(Source records)
________

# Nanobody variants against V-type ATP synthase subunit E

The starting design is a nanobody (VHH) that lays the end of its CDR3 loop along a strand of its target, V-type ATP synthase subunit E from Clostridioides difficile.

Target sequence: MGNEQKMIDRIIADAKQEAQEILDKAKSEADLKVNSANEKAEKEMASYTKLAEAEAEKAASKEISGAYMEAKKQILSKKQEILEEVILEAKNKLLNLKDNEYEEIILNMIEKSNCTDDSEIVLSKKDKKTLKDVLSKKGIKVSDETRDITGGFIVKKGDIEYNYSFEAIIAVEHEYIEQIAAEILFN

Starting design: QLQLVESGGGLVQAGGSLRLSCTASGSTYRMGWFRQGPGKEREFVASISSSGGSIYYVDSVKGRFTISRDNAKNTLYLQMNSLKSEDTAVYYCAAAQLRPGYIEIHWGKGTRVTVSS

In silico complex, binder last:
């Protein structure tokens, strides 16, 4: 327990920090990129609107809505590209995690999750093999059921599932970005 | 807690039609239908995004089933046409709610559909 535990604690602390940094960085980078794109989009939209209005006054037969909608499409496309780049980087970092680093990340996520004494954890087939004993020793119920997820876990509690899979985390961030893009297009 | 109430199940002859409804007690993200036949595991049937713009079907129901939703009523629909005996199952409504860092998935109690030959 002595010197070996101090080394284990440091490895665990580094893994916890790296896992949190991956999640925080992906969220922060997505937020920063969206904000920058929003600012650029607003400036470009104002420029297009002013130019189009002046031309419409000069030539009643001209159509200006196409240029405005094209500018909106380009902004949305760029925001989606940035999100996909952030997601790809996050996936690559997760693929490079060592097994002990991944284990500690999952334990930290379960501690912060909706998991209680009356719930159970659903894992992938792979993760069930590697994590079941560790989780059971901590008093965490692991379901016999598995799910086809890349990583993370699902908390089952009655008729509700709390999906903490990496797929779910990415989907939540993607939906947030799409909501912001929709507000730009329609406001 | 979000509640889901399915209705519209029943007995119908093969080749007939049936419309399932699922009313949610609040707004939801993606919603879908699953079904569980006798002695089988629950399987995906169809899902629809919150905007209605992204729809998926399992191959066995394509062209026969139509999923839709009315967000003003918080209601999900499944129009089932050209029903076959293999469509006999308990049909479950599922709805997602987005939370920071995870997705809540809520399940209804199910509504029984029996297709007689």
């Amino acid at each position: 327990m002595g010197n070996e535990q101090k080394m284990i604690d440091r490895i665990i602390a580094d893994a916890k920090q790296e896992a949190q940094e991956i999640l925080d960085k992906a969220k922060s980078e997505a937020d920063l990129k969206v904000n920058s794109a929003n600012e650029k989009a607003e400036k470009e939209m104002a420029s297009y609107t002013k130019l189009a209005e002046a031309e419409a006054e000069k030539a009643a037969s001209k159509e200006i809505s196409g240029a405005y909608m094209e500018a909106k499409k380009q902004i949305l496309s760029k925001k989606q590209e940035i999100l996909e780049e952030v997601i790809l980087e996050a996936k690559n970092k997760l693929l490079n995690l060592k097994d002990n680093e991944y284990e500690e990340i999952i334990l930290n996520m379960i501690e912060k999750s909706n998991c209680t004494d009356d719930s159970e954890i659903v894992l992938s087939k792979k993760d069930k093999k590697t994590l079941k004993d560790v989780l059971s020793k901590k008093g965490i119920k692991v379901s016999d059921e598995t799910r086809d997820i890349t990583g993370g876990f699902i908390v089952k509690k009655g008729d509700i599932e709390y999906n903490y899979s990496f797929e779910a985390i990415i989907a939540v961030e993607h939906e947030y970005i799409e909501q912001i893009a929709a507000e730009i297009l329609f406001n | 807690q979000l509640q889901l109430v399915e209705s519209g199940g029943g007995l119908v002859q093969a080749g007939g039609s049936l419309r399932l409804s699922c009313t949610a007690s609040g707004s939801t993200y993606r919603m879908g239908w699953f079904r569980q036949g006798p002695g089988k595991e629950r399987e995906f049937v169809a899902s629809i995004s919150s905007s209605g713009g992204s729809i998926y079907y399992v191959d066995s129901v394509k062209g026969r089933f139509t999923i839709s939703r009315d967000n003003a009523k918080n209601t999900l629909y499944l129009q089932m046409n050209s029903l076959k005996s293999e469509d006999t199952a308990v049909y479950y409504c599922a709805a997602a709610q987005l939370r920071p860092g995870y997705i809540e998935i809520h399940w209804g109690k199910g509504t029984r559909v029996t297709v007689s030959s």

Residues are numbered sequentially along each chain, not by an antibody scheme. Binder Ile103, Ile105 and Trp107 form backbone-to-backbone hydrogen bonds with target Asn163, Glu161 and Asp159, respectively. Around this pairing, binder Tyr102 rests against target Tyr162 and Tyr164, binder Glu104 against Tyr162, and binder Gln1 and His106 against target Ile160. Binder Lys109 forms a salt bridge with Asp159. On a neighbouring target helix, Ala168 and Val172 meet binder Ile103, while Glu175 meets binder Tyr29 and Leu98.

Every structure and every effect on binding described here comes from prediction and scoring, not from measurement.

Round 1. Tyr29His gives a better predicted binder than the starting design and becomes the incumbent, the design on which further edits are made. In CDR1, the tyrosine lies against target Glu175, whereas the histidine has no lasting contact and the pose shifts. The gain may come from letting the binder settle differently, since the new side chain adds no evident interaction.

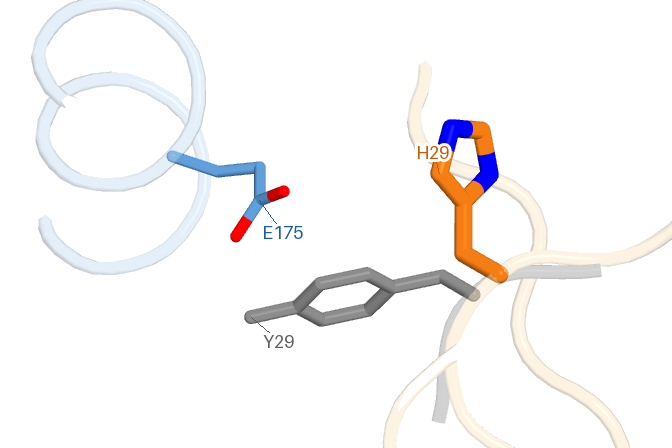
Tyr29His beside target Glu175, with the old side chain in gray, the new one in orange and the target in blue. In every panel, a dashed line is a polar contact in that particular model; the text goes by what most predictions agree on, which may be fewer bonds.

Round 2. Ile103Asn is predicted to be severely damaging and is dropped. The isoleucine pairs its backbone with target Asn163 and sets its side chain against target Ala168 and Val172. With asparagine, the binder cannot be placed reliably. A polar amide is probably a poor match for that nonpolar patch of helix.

________

- [Activity]: List all lines above in which the string "subunit" appears.

- [Solved exercise]:
# Nanobody variants against V-type ATP synthase subunit E
The starting design is a nanobody (VHH) that lays the end of its CDR3 loop along a strand of its target, V-type ATP synthase subunit E from Clostridioides difficile.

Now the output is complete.